Start of EXCERPTED RECORDS
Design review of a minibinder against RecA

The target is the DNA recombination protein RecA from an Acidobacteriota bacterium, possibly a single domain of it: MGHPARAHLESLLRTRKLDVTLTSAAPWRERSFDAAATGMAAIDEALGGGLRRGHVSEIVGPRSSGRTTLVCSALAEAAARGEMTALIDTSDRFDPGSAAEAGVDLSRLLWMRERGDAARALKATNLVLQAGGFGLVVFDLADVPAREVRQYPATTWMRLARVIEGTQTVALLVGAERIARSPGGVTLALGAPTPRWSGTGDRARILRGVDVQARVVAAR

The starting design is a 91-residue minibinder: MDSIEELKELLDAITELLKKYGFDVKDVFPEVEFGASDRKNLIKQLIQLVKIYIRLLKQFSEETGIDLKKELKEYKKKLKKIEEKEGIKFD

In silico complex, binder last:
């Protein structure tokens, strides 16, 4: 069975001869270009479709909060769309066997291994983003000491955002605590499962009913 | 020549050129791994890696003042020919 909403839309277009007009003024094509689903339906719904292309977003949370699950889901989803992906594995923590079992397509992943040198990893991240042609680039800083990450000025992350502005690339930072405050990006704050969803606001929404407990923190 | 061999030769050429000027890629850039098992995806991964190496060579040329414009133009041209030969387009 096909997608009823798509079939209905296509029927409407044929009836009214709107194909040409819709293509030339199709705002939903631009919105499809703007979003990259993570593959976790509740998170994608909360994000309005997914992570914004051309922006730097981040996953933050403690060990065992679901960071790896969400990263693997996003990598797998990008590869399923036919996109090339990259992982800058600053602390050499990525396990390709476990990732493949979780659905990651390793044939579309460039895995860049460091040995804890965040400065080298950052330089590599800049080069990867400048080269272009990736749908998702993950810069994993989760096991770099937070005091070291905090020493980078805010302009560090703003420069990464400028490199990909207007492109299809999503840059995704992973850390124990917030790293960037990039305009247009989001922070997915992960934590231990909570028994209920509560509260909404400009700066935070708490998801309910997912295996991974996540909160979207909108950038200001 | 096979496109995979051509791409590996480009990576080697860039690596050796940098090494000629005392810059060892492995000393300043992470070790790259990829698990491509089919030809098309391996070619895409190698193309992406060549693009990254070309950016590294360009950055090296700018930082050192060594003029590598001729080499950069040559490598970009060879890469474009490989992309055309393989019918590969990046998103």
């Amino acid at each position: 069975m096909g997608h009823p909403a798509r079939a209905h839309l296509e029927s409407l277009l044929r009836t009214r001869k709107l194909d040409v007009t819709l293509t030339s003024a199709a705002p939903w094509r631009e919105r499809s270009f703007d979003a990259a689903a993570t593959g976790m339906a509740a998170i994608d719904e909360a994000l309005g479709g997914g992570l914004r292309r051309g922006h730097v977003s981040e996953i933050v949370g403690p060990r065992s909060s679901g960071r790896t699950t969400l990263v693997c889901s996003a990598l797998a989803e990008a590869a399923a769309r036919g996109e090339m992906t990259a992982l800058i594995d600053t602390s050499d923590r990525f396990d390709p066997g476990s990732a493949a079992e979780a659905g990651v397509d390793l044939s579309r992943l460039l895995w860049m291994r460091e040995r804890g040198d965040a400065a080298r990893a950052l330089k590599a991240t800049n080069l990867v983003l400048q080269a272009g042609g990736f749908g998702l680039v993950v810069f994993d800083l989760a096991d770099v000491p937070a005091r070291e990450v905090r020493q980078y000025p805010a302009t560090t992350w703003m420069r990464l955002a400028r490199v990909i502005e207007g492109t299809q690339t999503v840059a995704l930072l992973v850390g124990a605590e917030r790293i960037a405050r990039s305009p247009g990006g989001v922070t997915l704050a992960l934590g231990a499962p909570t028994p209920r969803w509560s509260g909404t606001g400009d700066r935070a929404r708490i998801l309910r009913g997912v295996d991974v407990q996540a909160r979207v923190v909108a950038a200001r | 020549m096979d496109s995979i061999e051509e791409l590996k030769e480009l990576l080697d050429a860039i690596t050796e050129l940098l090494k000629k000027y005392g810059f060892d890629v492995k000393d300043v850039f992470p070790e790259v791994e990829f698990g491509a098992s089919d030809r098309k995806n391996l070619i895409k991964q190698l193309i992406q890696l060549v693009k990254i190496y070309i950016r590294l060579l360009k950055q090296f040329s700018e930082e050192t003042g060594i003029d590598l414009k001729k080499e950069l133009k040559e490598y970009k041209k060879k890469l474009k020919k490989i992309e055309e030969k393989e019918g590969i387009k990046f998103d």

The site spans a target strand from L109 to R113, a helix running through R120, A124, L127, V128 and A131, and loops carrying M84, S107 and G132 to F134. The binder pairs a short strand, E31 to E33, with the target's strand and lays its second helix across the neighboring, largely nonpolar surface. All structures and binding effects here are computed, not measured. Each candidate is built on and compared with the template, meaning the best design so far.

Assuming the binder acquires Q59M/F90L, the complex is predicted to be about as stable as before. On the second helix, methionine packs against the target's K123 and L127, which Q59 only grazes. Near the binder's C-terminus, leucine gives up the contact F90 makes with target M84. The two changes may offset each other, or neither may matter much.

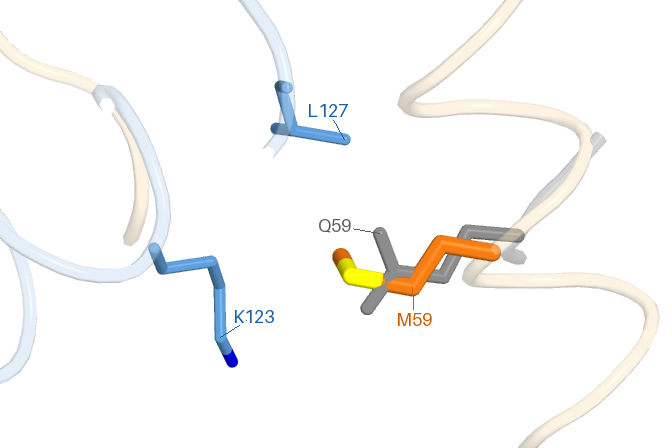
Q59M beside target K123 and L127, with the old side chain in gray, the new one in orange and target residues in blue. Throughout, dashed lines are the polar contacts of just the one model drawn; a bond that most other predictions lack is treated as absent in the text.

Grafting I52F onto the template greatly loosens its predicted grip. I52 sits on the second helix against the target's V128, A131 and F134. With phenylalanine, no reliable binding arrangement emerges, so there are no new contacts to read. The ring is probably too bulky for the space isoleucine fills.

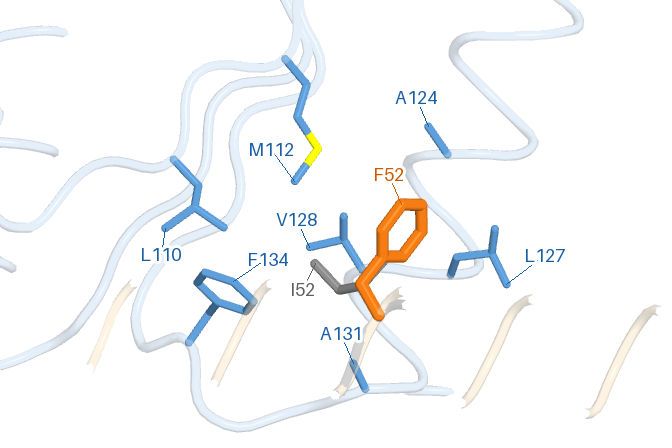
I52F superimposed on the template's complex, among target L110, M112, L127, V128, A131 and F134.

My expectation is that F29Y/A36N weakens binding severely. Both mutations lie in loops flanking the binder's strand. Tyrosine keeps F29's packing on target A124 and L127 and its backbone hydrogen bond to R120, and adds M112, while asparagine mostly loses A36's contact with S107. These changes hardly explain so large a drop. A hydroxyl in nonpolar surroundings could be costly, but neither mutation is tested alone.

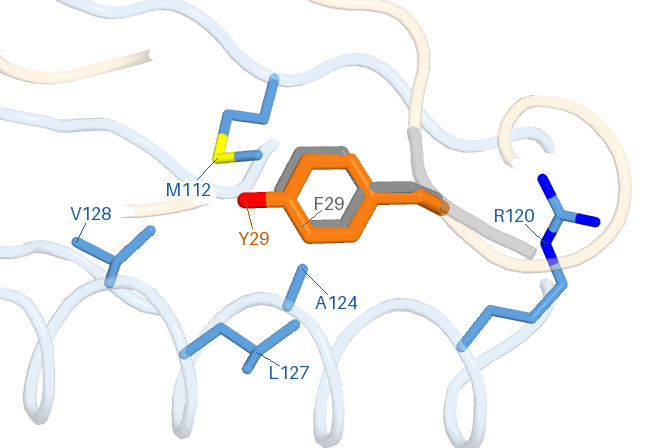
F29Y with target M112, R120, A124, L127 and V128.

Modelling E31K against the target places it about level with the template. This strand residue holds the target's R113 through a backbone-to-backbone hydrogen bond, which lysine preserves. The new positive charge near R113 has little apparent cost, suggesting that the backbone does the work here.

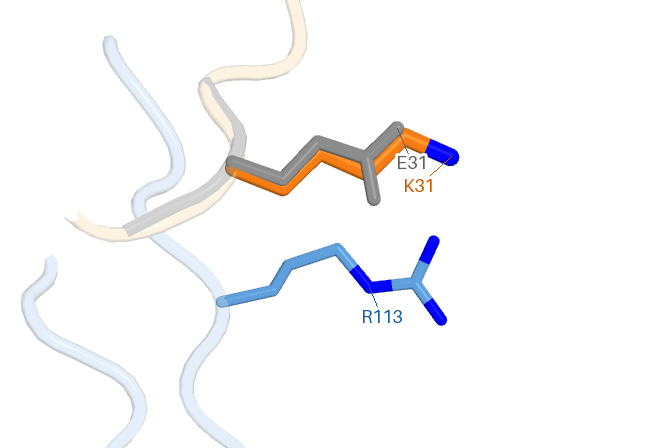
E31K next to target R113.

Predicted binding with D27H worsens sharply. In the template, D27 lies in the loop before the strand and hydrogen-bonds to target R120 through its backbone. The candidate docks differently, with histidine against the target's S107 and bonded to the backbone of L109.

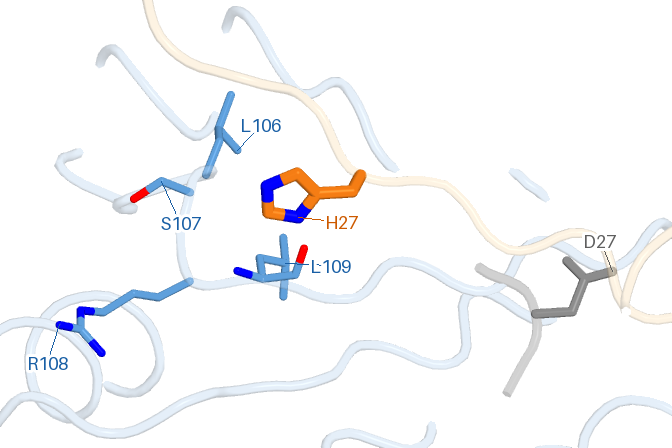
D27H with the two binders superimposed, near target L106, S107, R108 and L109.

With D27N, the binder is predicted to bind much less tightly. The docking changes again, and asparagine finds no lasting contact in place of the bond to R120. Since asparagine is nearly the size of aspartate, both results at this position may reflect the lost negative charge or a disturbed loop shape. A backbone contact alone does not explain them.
End of EXCERPTED RECORDS
> _TASK DETAILS_: Your task is to retype all the entries exactly and leave out any pictures.

> _RESPONSE BELOW_:
Design review of a minibinder against RecA

The target is the DNA recombination protein RecA from an Acidobacteriota bacterium, possibly a single domain of it: MGHPARAHLESLLRTRKLDVTLTSAAPWRERSFDAAATGMAAIDEALGGGLRRGHVSEIVGPRSSGRTTLVCSALAEAAARGEMTALIDTSDRFDPGSAAEAGVDLSRLLWMRERGDAARALKATNLVLQAGGFGLVVFDLADVPAREVRQYPATTWMRLARVIEGTQTVALLVGAERIARSPGGVTLALGAPTPRWSGTGDRARILRGVDVQARVVAAR

The starting design is a 91-residue minibinder: MDSIEELKELLDAITELLKKYGFDVKDVFPEVEFGASDRKNLIKQLIQLVKIYIRLLKQFSEETGIDLKKELKEYKKKLKKIEEKEGIKFD

In silico complex, binder last:
């Protein structure tokens, strides 16, 4: 069975001869270009479709909060769309066997291994983003000491955002605590499962009913 | 020549050129791994890696003042020919 909403839309277009007009003024094509689903339906719904292309977003949370699950889901989803992906594995923590079992397509992943040198990893991240042609680039800083990450000025992350502005690339930072405050990006704050969803606001929404407990923190 | 061999030769050429000027890629850039098992995806991964190496060579040329414009133009041209030969387009 096909997608009823798509079939209905296509029927409407044929009836009214709107194909040409819709293509030339199709705002939903631009919105499809703007979003990259993570593959976790509740998170994608909360994000309005997914992570914004051309922006730097981040996953933050403690060990065992679901960071790896969400990263693997996003990598797998990008590869399923036919996109090339990259992982800058600053602390050499990525396990390709476990990732493949979780659905990651390793044939579309460039895995860049460091040995804890965040400065080298950052330089590599800049080069990867400048080269272009990736749908998702993950810069994993989760096991770099937070005091070291905090020493980078805010302009560090703003420069990464400028490199990909207007492109299809999503840059995704992973850390124990917030790293960037990039305009247009989001922070997915992960934590231990909570028994209920509560509260909404400009700066935070708490998801309910997912295996991974996540909160979207909108950038200001 | 096979496109995979051509791409590996480009990576080697860039690596050796940098090494000629005392810059060892492995000393300043992470070790790259990829698990491509089919030809098309391996070619895409190698193309992406060549693009990254070309950016590294360009950055090296700018930082050192060594003029590598001729080499950069040559490598970009060879890469474009490989992309055309393989019918590969990046998103």
């Amino acid at each position: 069975m096909g997608h009823p909403a798509r079939a209905h839309l296509e029927s409407l277009l044929r009836t009214r001869k709107l194909d040409v007009t819709l293509t030339s003024a199709a705002p939903w094509r631009e919105r499809s270009f703007d979003a990259a689903a993570t593959g976790m339906a509740a998170i994608d719904e909360a994000l309005g479709g997914g992570l914004r292309r051309g922006h730097v977003s981040e996953i933050v949370g403690p060990r065992s909060s679901g960071r790896t699950t969400l990263v693997c889901s996003a990598l797998a989803e990008a590869a399923a769309r036919g996109e090339m992906t990259a992982l800058i594995d600053t602390s050499d923590r990525f396990d390709p066997g476990s990732a493949a079992e979780a659905g990651v397509d390793l044939s579309r992943l460039l895995w860049m291994r460091e040995r804890g040198d965040a400065a080298r990893a950052l330089k590599a991240t800049n080069l990867v983003l400048q080269a272009g042609g990736f749908g998702l680039v993950v810069f994993d800083l989760a096991d770099v000491p937070a005091r070291e990450v905090r020493q980078y000025p805010a302009t560090t992350w703003m420069r990464l955002a400028r490199v990909i502005e207007g492109t299809q690339t999503v840059a995704l930072l992973v850390g124990a605590e917030r790293i960037a405050r990039s305009p247009g990006g989001v922070t997915l704050a992960l934590g231990a499962p909570t028994p209920r969803w509560s509260g909404t606001g400009d700066r935070a929404r708490i998801l309910r009913g997912v295996d991974v407990q996540a909160r979207v923190v909108a950038a200001r | 020549m096979d496109s995979i061999e051509e791409l590996k030769e480009l990576l080697d050429a860039i690596t050796e050129l940098l090494k000629k000027y005392g810059f060892d890629v492995k000393d300043v850039f992470p070790e790259v791994e990829f698990g491509a098992s089919d030809r098309k995806n391996l070619i895409k991964q190698l193309i992406q890696l060549v693009k990254i190496y070309i950016r590294l060579l360009k950055q090296f040329s700018e930082e050192t003042g060594i003029d590598l414009k001729k080499e950069l133009k040559e490598y970009k041209k060879k890469l474009k020919k490989i992309e055309e030969k393989e019918g590969i387009k990046f998103d």

The site spans a target strand from L109 to R113, a helix running through R120, A124, L127, V128 and A131, and loops carrying M84, S107 and G132 to F134. The binder pairs a short strand, E31 to E33, with the target's strand and lays its second helix across the neighboring, largely nonpolar surface. All structures and binding effects here are computed, not measured. Each candidate is built on and compared with the template, meaning the best design so far.

Assuming the binder acquires Q59M/F90L, the complex is predicted to be about as stable as before. On the second helix, methionine packs against the target's K123 and L127, which Q59 only grazes. Near the binder's C-terminus, leucine gives up the contact F90 makes with target M84. The two changes may offset each other, or neither may matter much.

Q59M beside target K123 and L127, with the old side chain in gray, the new one in orange and target residues in blue. Throughout, dashed lines are the polar contacts of just the one model drawn; a bond that most other predictions lack is treated as absent in the text.

Grafting I52F onto the template greatly loosens its predicted grip. I52 sits on the second helix against the target's V128, A131 and F134. With phenylalanine, no reliable binding arrangement emerges, so there are no new contacts to read. The ring is probably too bulky for the space isoleucine fills.

I52F superimposed on the template's complex, among target L110, M112, L127, V128, A131 and F134.

My expectation is that F29Y/A36N weakens binding severely. Both mutations lie in loops flanking the binder's strand. Tyrosine keeps F29's packing on target A124 and L127 and its backbone hydrogen bond to R120, and adds M112, while asparagine mostly loses A36's contact with S107. These changes hardly explain so large a drop. A hydroxyl in nonpolar surroundings could be costly, but neither mutation is tested alone.

F29Y with target M112, R120, A124, L127 and V128.

Modelling E31K against the target places it about level with the template. This strand residue holds the target's R113 through a backbone-to-backbone hydrogen bond, which lysine preserves. The new positive charge near R113 has little apparent cost, suggesting that the backbone does the work here.

E31K next to target R113.

Predicted binding with D27H worsens sharply. In the template, D27 lies in the loop before the strand and hydrogen-bonds to target R120 through its backbone. The candidate docks differently, with histidine against the target's S107 and bonded to the backbone of L109.

D27H with the two binders superimposed, near target L106, S107, R108 and L109.

With D27N, the binder is predicted to bind much less tightly. The docking changes again, and asparagine finds no lasting contact in place of the bond to R120. Since asparagine is nearly the size of aspartate, both results at this position may reflect the lost negative charge or a disturbed loop shape. A backbone contact alone does not explain them.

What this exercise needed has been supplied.